# [About this task]
Copy out the lines of the material that include the string "from".

# [Raw data]
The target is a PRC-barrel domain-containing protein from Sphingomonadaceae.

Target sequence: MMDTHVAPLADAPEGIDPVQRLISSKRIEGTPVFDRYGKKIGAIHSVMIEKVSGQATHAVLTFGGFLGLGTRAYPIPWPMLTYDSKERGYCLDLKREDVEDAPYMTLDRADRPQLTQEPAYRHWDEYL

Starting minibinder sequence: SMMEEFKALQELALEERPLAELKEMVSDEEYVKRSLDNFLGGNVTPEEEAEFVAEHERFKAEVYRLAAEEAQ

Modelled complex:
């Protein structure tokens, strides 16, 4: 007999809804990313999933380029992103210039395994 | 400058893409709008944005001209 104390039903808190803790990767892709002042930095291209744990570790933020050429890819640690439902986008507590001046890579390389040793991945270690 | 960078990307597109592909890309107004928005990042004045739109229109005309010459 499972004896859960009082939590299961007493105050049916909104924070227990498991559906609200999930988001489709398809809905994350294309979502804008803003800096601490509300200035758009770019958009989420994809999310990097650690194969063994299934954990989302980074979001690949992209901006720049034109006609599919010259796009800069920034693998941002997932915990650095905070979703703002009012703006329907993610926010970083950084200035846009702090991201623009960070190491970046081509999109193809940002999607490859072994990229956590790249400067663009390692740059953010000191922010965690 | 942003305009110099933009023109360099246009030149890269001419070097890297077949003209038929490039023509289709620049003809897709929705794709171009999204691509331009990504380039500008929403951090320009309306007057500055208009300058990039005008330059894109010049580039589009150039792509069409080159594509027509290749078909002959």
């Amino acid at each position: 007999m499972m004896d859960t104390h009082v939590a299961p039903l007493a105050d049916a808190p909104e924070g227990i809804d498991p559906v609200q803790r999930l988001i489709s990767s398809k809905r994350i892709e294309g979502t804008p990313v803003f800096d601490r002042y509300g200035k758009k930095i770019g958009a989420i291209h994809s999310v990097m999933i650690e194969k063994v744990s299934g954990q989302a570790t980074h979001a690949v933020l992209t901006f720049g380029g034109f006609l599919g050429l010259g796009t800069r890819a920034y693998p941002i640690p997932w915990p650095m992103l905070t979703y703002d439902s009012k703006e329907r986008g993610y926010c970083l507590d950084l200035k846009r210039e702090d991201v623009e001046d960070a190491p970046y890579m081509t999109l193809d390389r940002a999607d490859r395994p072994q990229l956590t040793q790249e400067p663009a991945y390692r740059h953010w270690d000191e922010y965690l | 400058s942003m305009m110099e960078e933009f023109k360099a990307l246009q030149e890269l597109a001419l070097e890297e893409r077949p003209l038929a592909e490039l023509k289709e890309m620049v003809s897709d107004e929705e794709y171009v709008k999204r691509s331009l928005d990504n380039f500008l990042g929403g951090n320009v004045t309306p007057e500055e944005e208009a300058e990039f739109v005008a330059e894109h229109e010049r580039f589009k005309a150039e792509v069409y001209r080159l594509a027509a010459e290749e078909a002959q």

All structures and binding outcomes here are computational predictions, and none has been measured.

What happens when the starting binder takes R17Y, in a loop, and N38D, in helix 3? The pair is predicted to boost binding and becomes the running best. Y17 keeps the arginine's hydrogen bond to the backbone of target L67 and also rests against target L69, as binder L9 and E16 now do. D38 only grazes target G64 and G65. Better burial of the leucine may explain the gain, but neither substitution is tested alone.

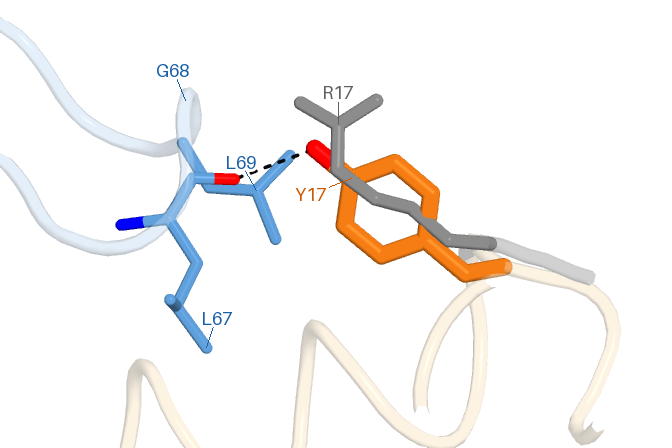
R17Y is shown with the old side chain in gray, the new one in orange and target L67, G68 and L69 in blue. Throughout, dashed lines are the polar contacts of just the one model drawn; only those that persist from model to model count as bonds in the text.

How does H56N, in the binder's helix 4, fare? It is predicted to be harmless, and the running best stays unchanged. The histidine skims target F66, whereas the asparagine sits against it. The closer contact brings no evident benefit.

# [Written solution]
The target is a PRC-barrel domain-containing protein from Sphingomonadaceae.
R17Y is shown with the old side chain in gray, the new one in orange and target L67, G68 and L69 in blue. Throughout, dashed lines are the polar contacts of just the one model drawn; only those that persist from model to model count as bonds in the text.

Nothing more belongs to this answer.